Like my former Iraqi and Iranian classmates, she believed her blood libels because she wanted to believe them. She seemed prepared to accept these claims on blind faith.

This kind of talk, sadly, is what passes for political discourse today. Objective facts, rational thought, and mutual respect seem to be vestiges of the past.

The current Democratic Party's embrace of antisemites and anti-Israel rhetoric among candidates from coast to coast should come as no surprise. Those candidates are working hard across the country to win the votes of people like the lady at the next table. Perhaps, she is simply an older version of the keffiyeh-wearers who have been protesting on college campuses and in the streets of America's cities since the Hamas massacre on October 7, 2023.

Perhaps this woman's behavior explains why Democrats from all over the country are flocking to Maine to support a nazi-tattooed, avowed communist, who manhandles women, minimizes rape, texts sexual pictures of himself to women who are not his wife, brags about pleasuring himself in porta-potties, and espouses antisemitic tropes as if he is reciting the alphabet. Objective facts seem to mean nothing to these voters.

All that matters is rage.

It seems that there is nothing that this candidate for the US Senate, Graham Platner can do that would cause his party to reject his candidacy.
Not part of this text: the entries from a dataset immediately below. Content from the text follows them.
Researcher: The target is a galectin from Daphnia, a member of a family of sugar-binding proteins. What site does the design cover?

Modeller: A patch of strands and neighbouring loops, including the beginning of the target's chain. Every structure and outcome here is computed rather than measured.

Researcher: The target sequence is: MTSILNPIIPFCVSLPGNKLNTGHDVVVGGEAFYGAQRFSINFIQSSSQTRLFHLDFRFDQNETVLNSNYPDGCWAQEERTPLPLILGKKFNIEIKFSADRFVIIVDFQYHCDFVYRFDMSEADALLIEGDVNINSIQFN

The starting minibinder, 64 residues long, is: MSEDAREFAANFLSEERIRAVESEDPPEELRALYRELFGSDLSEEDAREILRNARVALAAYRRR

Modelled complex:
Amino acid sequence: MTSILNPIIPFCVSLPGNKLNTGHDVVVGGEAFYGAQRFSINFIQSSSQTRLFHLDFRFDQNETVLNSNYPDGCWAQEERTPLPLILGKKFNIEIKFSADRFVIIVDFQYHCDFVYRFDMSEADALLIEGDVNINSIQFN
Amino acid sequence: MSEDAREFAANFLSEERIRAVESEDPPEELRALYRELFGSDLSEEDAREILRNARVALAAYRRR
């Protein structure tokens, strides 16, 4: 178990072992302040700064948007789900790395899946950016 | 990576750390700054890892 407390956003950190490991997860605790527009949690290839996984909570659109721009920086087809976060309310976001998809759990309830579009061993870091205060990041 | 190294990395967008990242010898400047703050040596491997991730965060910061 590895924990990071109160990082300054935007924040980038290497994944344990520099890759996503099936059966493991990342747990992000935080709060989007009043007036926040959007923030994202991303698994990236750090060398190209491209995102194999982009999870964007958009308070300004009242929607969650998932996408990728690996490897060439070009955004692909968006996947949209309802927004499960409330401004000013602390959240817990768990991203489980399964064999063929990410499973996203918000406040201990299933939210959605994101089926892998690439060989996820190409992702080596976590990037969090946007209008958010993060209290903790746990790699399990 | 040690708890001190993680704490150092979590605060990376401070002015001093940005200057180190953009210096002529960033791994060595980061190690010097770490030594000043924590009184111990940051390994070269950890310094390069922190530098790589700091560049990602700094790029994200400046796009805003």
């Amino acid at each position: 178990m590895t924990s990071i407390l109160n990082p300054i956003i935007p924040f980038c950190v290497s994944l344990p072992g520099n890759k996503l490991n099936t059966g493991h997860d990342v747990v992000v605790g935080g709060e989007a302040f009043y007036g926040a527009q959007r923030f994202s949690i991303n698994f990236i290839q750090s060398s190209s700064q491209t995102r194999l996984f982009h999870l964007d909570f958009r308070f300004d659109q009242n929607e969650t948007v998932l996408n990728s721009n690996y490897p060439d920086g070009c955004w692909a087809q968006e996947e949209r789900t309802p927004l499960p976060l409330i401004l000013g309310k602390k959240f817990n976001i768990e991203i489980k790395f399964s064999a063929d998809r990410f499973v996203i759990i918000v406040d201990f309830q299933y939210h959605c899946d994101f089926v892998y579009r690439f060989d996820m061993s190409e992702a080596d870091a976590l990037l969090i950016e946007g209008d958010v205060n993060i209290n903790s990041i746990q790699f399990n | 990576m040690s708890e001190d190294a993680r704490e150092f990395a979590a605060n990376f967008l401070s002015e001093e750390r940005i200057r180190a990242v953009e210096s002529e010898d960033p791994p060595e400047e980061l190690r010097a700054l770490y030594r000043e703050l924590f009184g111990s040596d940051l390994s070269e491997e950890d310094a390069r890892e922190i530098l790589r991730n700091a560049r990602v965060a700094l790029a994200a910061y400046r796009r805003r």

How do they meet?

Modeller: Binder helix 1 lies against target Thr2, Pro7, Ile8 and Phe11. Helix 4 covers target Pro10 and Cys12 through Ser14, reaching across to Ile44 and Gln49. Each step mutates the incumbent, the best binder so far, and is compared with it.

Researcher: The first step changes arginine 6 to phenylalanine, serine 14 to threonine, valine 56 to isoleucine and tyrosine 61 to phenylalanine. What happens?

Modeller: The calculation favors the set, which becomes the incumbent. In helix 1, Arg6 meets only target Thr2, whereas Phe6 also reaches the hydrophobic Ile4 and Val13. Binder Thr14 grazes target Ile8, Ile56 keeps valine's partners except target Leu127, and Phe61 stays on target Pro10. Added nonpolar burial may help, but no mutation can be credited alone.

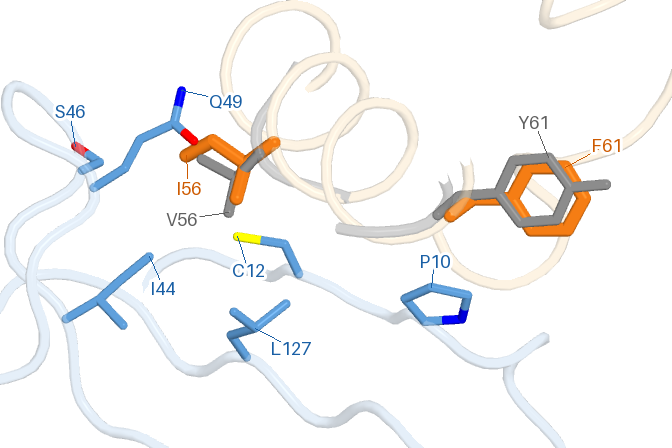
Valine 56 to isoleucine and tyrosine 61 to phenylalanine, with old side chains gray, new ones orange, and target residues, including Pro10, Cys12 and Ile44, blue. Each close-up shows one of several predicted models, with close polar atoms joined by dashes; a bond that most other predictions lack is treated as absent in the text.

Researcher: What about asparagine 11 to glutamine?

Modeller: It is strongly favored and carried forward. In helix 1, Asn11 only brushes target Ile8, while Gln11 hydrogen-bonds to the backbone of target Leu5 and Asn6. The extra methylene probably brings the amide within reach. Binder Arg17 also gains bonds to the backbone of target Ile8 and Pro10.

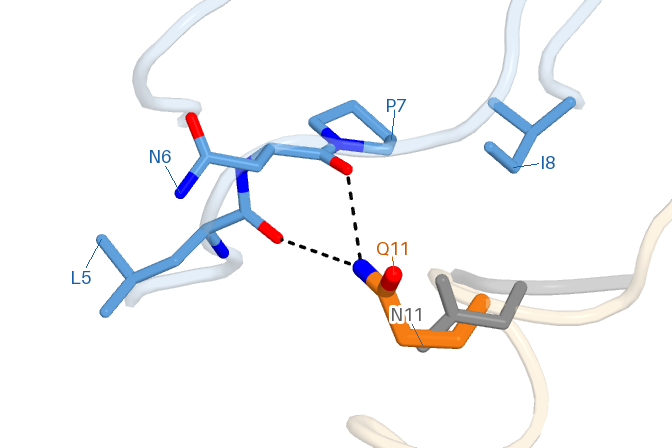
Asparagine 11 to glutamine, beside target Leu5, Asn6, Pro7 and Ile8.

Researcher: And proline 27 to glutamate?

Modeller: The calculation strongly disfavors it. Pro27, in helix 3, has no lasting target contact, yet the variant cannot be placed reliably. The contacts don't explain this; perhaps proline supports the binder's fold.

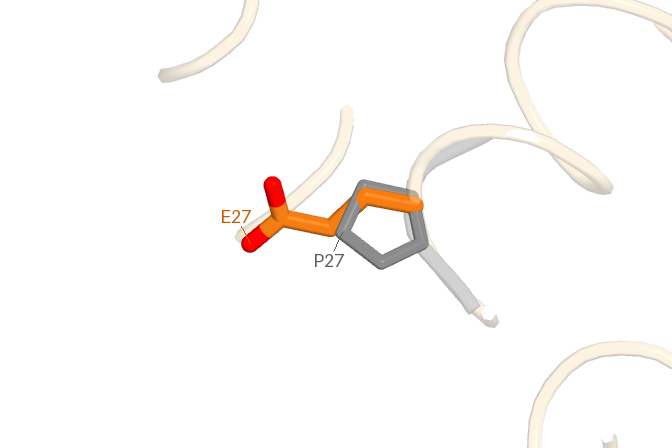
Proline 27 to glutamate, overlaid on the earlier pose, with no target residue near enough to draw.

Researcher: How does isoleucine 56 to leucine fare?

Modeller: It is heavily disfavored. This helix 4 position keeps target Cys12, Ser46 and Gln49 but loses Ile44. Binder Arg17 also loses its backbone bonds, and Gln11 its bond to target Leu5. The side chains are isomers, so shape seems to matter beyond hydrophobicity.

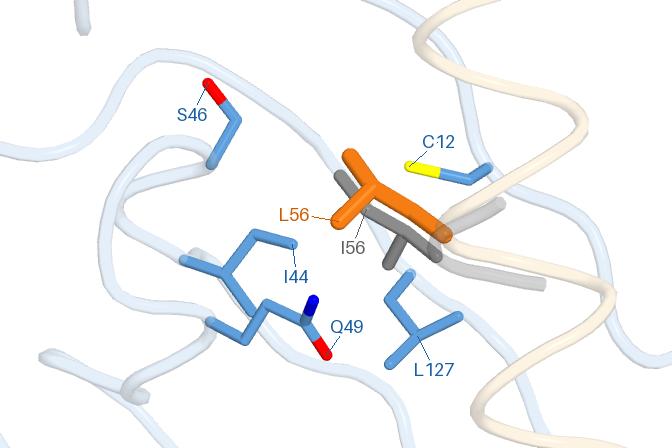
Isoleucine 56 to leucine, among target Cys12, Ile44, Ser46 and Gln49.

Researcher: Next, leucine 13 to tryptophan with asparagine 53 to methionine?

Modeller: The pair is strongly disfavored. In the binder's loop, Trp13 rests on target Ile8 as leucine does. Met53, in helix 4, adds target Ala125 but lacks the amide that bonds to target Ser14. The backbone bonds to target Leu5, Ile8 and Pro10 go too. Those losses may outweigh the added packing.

This willing blindness to objective facts and logical thought explains why Democratic Senate candidate Abdul As-Sayed leads in primary polls in Michigan. He has explicitly directed his staff not to comment on the death of the Ayatollah Khamanei or to be critical of the late cleric for fear of offending Michigan voters. He defends the antisemitic rhetoric of far-left streamer and influencer, Hasan Piker. He "struggles" with the question of whether the Jewish state of Israel has a right to exist.

Objective facts seem to mean nothing; fact-free tropes now seem to be the "opiates of the masses."
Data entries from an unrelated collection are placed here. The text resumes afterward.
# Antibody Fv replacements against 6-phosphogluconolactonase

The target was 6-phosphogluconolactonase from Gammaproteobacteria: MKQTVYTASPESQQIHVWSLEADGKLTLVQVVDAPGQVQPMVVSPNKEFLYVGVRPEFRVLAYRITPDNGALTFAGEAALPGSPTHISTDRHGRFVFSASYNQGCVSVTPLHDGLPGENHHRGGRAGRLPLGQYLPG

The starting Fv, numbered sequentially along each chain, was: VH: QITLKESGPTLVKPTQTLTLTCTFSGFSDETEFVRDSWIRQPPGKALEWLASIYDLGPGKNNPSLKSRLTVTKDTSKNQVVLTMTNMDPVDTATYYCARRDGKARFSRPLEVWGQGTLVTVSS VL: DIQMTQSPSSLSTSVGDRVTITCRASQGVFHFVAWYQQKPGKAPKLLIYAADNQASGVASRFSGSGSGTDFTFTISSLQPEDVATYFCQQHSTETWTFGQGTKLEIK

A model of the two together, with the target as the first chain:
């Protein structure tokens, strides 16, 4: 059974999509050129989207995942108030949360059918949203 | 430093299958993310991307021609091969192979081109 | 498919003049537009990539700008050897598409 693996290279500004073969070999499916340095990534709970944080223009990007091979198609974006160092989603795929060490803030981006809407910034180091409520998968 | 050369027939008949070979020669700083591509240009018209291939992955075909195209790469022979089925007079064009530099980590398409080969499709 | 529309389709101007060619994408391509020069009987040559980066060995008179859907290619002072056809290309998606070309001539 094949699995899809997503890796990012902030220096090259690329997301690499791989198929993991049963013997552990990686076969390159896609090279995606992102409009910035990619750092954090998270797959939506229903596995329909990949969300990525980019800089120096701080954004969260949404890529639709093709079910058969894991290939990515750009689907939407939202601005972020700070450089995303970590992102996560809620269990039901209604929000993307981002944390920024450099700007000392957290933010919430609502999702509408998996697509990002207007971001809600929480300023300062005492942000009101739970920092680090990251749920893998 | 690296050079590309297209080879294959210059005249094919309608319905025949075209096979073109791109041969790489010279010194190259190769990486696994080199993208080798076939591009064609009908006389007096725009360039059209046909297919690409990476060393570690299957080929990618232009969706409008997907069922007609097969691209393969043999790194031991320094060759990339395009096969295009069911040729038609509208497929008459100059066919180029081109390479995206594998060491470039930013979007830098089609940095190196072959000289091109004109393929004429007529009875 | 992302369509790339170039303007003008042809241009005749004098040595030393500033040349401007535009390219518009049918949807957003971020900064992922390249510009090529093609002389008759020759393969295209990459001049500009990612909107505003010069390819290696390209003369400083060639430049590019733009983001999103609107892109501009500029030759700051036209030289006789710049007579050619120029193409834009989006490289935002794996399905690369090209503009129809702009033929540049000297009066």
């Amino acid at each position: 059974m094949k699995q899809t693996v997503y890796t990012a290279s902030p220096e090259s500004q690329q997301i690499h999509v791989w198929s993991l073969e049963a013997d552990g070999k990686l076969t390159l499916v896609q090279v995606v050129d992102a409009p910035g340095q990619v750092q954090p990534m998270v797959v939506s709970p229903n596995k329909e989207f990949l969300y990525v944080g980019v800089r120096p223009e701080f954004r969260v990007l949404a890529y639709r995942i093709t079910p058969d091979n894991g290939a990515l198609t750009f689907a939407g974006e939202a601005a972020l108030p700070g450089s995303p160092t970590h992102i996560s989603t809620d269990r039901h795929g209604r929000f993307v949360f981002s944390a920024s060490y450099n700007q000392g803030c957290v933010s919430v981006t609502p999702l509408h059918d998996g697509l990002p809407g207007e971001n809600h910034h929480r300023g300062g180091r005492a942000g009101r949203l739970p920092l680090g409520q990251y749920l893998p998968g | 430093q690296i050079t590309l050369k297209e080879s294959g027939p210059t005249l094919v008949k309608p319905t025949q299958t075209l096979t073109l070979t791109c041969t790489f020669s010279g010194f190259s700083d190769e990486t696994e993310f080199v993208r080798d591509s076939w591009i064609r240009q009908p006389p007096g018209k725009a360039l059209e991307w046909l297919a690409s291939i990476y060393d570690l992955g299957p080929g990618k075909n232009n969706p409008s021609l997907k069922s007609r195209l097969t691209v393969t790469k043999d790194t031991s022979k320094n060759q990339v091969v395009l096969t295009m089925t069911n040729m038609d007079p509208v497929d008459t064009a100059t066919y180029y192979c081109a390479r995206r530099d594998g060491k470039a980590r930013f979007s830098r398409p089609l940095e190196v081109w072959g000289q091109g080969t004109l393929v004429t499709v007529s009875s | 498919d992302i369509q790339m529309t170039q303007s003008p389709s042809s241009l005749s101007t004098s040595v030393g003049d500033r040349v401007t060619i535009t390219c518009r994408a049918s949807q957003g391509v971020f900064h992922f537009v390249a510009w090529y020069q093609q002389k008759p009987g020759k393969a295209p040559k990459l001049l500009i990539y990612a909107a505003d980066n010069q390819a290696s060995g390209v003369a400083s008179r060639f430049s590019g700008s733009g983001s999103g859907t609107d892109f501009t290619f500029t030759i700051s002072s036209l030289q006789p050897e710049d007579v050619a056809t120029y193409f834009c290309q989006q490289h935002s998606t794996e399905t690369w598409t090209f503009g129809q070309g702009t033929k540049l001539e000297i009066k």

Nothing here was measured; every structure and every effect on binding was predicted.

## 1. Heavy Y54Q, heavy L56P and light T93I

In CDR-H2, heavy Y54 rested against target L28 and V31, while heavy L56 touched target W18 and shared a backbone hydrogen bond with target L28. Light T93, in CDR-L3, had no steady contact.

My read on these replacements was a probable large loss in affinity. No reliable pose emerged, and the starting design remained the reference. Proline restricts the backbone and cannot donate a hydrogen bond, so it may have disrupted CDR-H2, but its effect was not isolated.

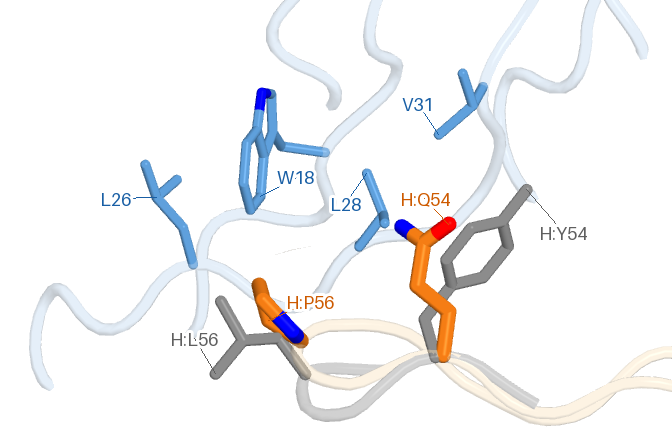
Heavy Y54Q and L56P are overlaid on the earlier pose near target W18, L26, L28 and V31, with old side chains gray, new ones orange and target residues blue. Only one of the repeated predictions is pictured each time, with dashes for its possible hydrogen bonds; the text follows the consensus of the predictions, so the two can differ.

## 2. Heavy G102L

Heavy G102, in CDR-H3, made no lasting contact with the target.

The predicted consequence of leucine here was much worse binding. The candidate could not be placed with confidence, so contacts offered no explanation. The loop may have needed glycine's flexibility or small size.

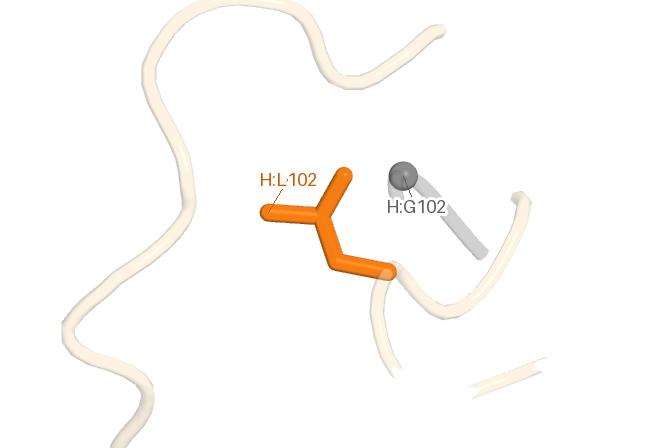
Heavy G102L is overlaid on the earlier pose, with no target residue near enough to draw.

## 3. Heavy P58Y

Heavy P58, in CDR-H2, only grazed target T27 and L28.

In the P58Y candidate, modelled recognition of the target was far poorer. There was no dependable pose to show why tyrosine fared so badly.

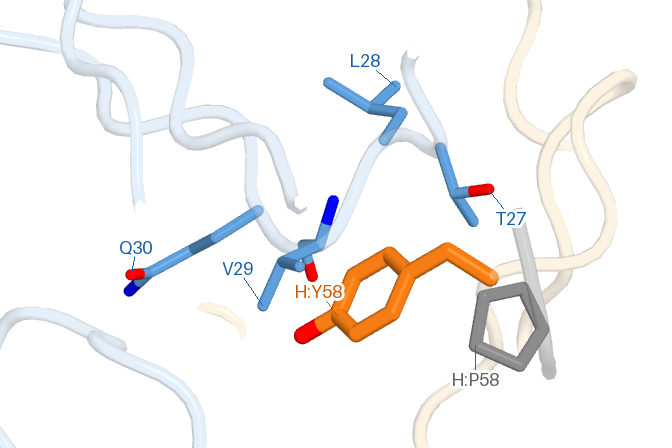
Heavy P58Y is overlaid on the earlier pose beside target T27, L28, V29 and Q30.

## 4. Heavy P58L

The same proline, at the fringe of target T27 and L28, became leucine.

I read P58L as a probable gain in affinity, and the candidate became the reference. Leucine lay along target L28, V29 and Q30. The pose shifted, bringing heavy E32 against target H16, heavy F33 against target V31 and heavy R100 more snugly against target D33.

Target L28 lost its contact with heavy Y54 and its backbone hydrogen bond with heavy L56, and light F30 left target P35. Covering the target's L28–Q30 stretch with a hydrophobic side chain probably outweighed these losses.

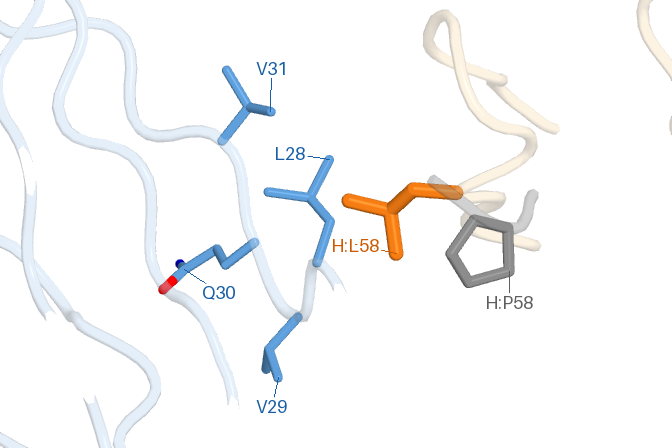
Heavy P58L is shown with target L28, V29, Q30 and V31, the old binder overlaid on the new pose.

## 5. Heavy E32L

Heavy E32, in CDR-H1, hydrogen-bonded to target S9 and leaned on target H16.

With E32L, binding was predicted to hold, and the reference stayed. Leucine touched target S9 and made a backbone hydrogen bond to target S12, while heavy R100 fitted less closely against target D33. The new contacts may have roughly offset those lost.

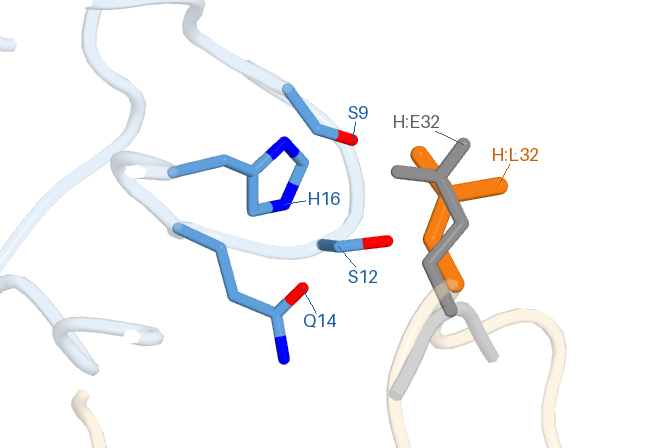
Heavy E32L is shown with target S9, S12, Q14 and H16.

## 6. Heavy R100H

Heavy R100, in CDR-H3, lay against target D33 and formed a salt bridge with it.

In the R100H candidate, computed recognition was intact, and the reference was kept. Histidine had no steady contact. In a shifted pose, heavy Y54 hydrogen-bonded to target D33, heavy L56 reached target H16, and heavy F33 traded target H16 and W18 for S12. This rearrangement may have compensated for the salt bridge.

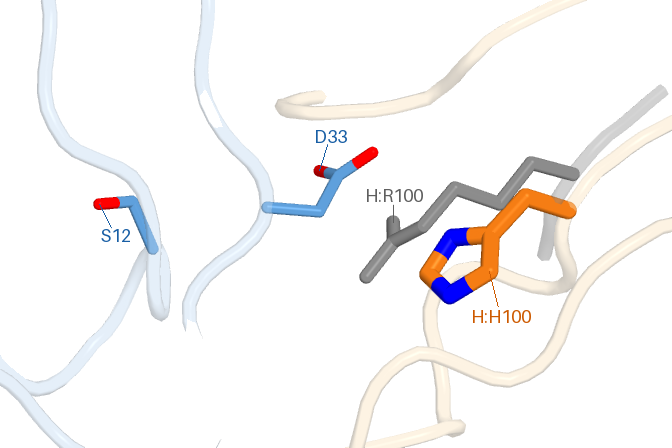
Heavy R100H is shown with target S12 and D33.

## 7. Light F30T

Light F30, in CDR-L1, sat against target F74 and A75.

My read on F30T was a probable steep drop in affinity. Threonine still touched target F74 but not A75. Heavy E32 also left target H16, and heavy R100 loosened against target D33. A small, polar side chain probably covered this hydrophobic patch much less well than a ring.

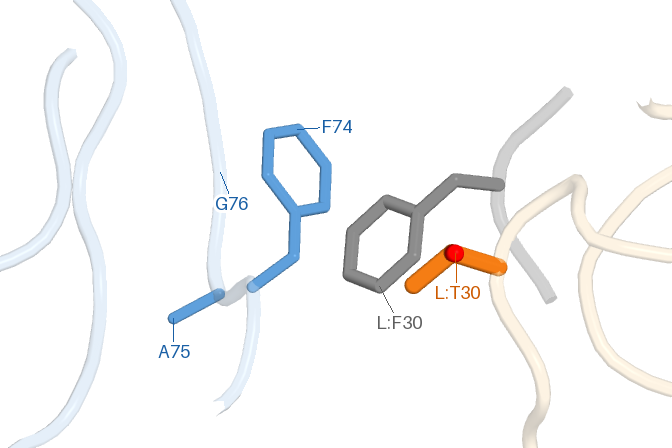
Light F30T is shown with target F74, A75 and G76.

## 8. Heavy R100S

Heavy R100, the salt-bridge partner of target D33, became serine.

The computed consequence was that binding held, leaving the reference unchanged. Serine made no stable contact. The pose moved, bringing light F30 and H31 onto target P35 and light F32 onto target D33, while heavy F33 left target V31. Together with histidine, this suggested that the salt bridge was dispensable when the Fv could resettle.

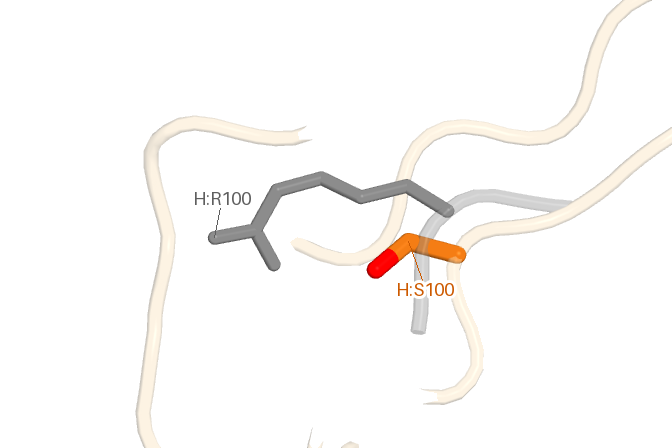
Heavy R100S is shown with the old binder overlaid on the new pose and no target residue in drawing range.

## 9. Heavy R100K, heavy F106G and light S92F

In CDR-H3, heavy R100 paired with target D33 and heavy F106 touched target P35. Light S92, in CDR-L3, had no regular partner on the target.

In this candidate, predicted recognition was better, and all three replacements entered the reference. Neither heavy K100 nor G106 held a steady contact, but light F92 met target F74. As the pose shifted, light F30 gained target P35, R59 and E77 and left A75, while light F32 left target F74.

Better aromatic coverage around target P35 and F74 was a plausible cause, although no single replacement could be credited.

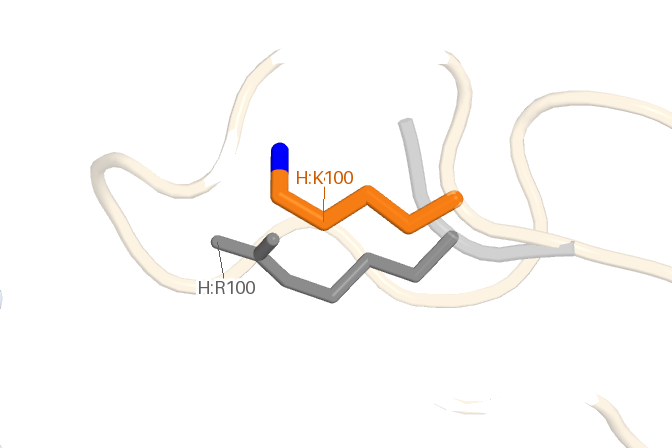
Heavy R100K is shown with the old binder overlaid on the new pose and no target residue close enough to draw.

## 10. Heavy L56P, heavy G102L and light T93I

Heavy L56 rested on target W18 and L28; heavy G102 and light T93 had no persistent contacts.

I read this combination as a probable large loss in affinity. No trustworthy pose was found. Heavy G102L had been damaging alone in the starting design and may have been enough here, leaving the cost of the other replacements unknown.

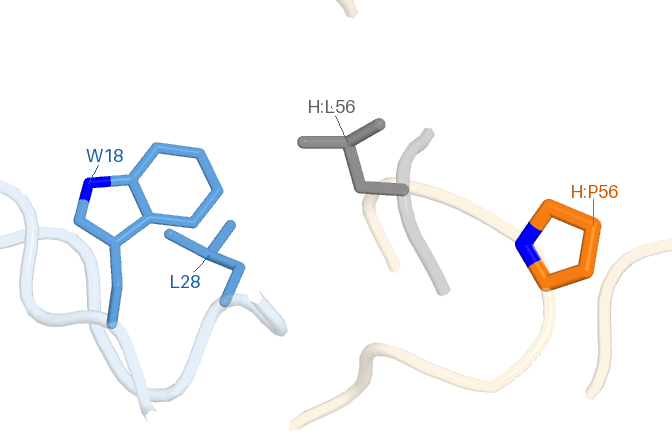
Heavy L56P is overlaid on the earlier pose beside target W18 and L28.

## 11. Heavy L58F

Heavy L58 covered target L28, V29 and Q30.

Supposed "moderates" such as Congressman Seth Moulton from Massachusetts will not take any money from AIPAC (a/k/a "The Jewish Lobby"), because it is too supportive of Israel.

Objective facts, rational thought, and the presumption of innocence appear to be luxuries some Americans and their elected officials have decided they cannot afford. There is no candidate too extreme or divorced from reality whom they will not endorse so long as they hate President Donald Trump, Israel, and the Jews. Among these Americans, with few notable exceptions, those hatreds alone make these candidates worthy of support.

There are leaders of both major parties who appear to reject objective facts and rational thought. Instead, they embrace, anger, hate, and, it seems, any narrative, no matter how false. That evidently, is their strategy to retake both houses of Congress and eventually the White House.

The far-right wing of the Republican Party is the mirror image of the irrational hate of the Democrats' far-left wing of the party.

It is like listening to my former Iraqi and Iranian classmates.